— What to work on —
Repeat the data below in full. Pictures must not be part of the copy.

···

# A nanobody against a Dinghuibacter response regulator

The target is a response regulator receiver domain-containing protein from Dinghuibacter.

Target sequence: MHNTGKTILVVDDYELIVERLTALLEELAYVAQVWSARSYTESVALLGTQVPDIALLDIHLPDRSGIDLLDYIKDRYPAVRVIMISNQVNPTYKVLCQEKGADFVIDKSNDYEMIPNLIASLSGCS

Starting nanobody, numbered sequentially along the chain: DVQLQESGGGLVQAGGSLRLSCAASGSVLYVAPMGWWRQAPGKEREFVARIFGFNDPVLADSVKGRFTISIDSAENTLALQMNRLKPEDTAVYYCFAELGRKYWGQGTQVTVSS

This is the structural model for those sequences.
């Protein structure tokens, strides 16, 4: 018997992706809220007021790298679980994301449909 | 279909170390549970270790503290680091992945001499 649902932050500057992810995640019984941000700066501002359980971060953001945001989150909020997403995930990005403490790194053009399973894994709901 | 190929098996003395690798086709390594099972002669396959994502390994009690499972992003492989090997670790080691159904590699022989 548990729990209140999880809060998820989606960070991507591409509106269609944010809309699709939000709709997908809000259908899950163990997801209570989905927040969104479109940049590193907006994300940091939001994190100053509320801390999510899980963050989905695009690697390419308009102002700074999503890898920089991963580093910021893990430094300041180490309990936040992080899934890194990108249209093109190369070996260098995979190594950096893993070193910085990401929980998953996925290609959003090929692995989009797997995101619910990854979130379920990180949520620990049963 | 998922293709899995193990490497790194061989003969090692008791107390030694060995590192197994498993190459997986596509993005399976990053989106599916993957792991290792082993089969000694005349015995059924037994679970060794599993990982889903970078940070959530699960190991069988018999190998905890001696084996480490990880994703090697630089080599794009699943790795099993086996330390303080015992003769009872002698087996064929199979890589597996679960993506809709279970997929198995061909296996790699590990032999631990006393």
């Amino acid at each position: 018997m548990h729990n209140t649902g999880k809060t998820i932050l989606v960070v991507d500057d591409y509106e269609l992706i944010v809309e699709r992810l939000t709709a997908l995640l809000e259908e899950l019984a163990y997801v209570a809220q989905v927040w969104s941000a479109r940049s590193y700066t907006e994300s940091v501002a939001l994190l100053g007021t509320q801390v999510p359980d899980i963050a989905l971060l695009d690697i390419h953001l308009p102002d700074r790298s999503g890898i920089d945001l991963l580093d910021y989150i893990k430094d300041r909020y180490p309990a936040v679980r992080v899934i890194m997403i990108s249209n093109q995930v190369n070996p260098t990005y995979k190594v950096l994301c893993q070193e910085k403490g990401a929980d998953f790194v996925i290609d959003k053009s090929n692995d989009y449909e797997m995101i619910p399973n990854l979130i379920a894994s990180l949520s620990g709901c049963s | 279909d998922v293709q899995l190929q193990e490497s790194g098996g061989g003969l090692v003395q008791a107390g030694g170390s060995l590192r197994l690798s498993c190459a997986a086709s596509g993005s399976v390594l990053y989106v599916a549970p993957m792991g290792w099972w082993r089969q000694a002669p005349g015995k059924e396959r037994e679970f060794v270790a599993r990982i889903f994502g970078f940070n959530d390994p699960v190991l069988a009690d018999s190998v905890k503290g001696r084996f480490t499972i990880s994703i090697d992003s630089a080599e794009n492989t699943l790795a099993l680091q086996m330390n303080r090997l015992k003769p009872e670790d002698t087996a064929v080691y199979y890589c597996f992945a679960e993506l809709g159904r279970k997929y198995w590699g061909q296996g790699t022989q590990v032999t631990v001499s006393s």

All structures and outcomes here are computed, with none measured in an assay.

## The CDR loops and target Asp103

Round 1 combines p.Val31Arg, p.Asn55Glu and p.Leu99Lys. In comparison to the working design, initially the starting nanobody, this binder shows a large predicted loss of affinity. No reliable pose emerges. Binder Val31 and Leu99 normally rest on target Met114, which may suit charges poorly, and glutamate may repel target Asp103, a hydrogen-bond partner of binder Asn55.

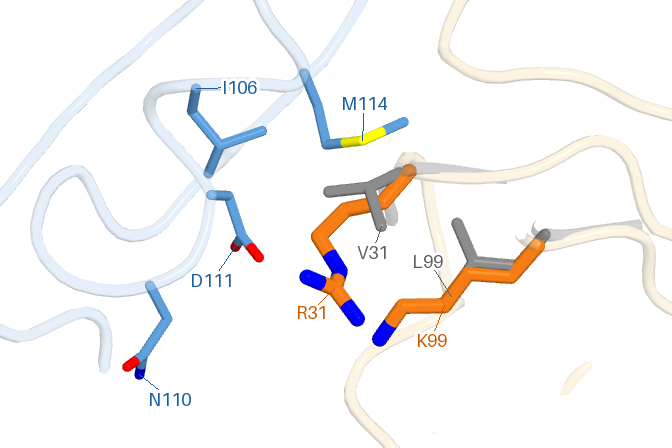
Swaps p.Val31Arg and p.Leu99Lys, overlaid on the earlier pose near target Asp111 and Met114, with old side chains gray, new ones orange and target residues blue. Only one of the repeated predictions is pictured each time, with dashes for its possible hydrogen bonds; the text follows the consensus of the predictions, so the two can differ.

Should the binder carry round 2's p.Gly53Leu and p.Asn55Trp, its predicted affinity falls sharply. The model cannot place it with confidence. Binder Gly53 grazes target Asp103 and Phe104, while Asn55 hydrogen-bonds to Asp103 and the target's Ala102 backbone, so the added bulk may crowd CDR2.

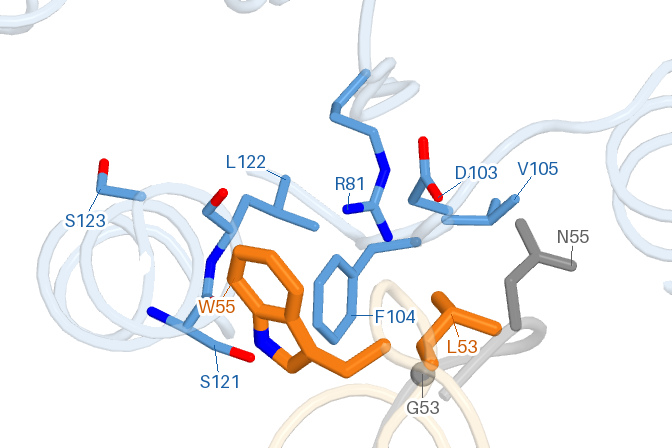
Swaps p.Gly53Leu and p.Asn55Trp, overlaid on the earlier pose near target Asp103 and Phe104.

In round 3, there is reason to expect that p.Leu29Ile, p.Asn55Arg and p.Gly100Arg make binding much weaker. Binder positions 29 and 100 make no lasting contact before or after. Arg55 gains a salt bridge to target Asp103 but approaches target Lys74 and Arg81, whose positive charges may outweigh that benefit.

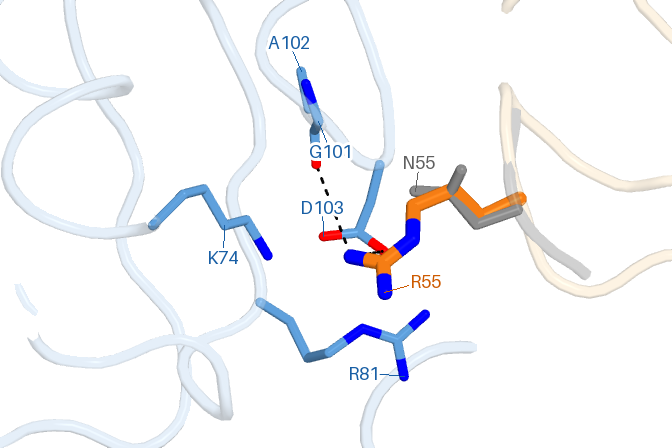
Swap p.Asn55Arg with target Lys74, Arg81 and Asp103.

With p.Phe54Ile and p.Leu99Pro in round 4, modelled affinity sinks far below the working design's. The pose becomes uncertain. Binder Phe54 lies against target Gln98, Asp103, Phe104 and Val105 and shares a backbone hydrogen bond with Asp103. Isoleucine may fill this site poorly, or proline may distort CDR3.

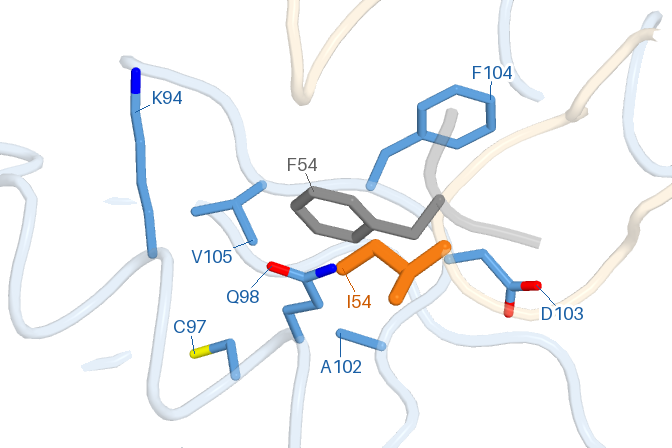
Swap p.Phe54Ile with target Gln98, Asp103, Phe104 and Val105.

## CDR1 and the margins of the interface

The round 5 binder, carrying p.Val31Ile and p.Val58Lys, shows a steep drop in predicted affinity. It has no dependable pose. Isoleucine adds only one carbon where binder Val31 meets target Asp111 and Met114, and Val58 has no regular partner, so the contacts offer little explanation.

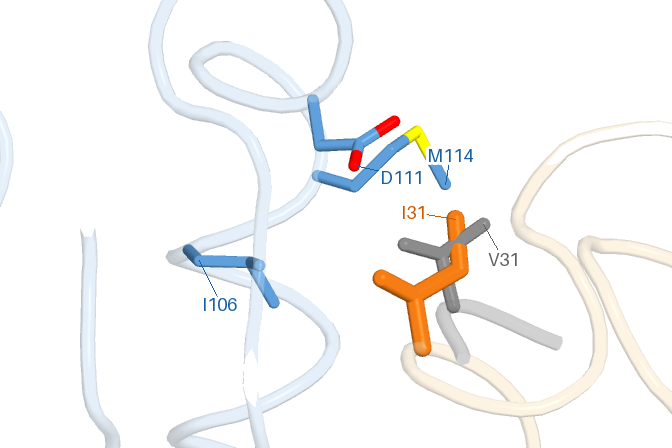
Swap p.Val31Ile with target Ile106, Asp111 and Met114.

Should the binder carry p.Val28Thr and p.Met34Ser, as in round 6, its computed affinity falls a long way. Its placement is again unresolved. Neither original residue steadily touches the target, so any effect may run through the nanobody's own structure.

···

— Answer box —
# A nanobody against a Dinghuibacter response regulator

The target is a response regulator receiver domain-containing protein from Dinghuibacter.

Target sequence: MHNTGKTILVVDDYELIVERLTALLEELAYVAQVWSARSYTESVALLGTQVPDIALLDIHLPDRSGIDLLDYIKDRYPAVRVIMISNQVNPTYKVLCQEKGADFVIDKSNDYEMIPNLIASLSGCS

Starting nanobody, numbered sequentially along the chain: DVQLQESGGGLVQAGGSLRLSCAASGSVLYVAPMGWWRQAPGKEREFVARIFGFNDPVLADSVKGRFTISIDSAENTLALQMNRLKPEDTAVYYCFAELGRKYWGQGTQVTVSS

This is the structural model for those sequences.
């Protein structure tokens, strides 16, 4: 018997992706809220007021790298679980994301449909 | 279909170390549970270790503290680091992945001499 649902932050500057992810995640019984941000700066501002359980971060953001945001989150909020997403995930990005403490790194053009399973894994709901 | 190929098996003395690798086709390594099972002669396959994502390994009690499972992003492989090997670790080691159904590699022989 548990729990209140999880809060998820989606960070991507591409509106269609944010809309699709939000709709997908809000259908899950163990997801209570989905927040969104479109940049590193907006994300940091939001994190100053509320801390999510899980963050989905695009690697390419308009102002700074999503890898920089991963580093910021893990430094300041180490309990936040992080899934890194990108249209093109190369070996260098995979190594950096893993070193910085990401929980998953996925290609959003090929692995989009797997995101619910990854979130379920990180949520620990049963 | 998922293709899995193990490497790194061989003969090692008791107390030694060995590192197994498993190459997986596509993005399976990053989106599916993957792991290792082993089969000694005349015995059924037994679970060794599993990982889903970078940070959530699960190991069988018999190998905890001696084996480490990880994703090697630089080599794009699943790795099993086996330390303080015992003769009872002698087996064929199979890589597996679960993506809709279970997929198995061909296996790699590990032999631990006393």
């Amino acid at each position: 018997m548990h729990n209140t649902g999880k809060t998820i932050l989606v960070v991507d500057d591409y509106e269609l992706i944010v809309e699709r992810l939000t709709a997908l995640l809000e259908e899950l019984a163990y997801v209570a809220q989905v927040w969104s941000a479109r940049s590193y700066t907006e994300s940091v501002a939001l994190l100053g007021t509320q801390v999510p359980d899980i963050a989905l971060l695009d690697i390419h953001l308009p102002d700074r790298s999503g890898i920089d945001l991963l580093d910021y989150i893990k430094d300041r909020y180490p309990a936040v679980r992080v899934i890194m997403i990108s249209n093109q995930v190369n070996p260098t990005y995979k190594v950096l994301c893993q070193e910085k403490g990401a929980d998953f790194v996925i290609d959003k053009s090929n692995d989009y449909e797997m995101i619910p399973n990854l979130i379920a894994s990180l949520s620990g709901c049963s | 279909d998922v293709q899995l190929q193990e490497s790194g098996g061989g003969l090692v003395q008791a107390g030694g170390s060995l590192r197994l690798s498993c190459a997986a086709s596509g993005s399976v390594l990053y989106v599916a549970p993957m792991g290792w099972w082993r089969q000694a002669p005349g015995k059924e396959r037994e679970f060794v270790a599993r990982i889903f994502g970078f940070n959530d390994p699960v190991l069988a009690d018999s190998v905890k503290g001696r084996f480490t499972i990880s994703i090697d992003s630089a080599e794009n492989t699943l790795a099993l680091q086996m330390n303080r090997l015992k003769p009872e670790d002698t087996a064929v080691y199979y890589c597996f992945a679960e993506l809709g159904r279970k997929y198995w590699g061909q296996g790699t022989q590990v032999t631990v001499s006393s």

All structures and outcomes here are computed, with none measured in an assay.

## The CDR loops and target Asp103

Round 1 combines p.Val31Arg, p.Asn55Glu and p.Leu99Lys. In comparison to the working design, initially the starting nanobody, this binder shows a large predicted loss of affinity. No reliable pose emerges. Binder Val31 and Leu99 normally rest on target Met114, which may suit charges poorly, and glutamate may repel target Asp103, a hydrogen-bond partner of binder Asn55.

Swaps p.Val31Arg and p.Leu99Lys, overlaid on the earlier pose near target Asp111 and Met114, with old side chains gray, new ones orange and target residues blue. Only one of the repeated predictions is pictured each time, with dashes for its possible hydrogen bonds; the text follows the consensus of the predictions, so the two can differ.

Should the binder carry round 2's p.Gly53Leu and p.Asn55Trp, its predicted affinity falls sharply. The model cannot place it with confidence. Binder Gly53 grazes target Asp103 and Phe104, while Asn55 hydrogen-bonds to Asp103 and the target's Ala102 backbone, so the added bulk may crowd CDR2.

Swaps p.Gly53Leu and p.Asn55Trp, overlaid on the earlier pose near target Asp103 and Phe104.

In round 3, there is reason to expect that p.Leu29Ile, p.Asn55Arg and p.Gly100Arg make binding much weaker. Binder positions 29 and 100 make no lasting contact before or after. Arg55 gains a salt bridge to target Asp103 but approaches target Lys74 and Arg81, whose positive charges may outweigh that benefit.

Swap p.Asn55Arg with target Lys74, Arg81 and Asp103.

With p.Phe54Ile and p.Leu99Pro in round 4, modelled affinity sinks far below the working design's. The pose becomes uncertain. Binder Phe54 lies against target Gln98, Asp103, Phe104 and Val105 and shares a backbone hydrogen bond with Asp103. Isoleucine may fill this site poorly, or proline may distort CDR3.

Swap p.Phe54Ile with target Gln98, Asp103, Phe104 and Val105.

## CDR1 and the margins of the interface

The round 5 binder, carrying p.Val31Ile and p.Val58Lys, shows a steep drop in predicted affinity. It has no dependable pose. Isoleucine adds only one carbon where binder Val31 meets target Asp111 and Met114, and Val58 has no regular partner, so the contacts offer little explanation.

Swap p.Val31Ile with target Ile106, Asp111 and Met114.

Should the binder carry p.Val28Thr and p.Met34Ser, as in round 6, its computed affinity falls a long way. Its placement is again unresolved. Neither original residue steadily touches the target, so any effect may run through the nanobody's own structure.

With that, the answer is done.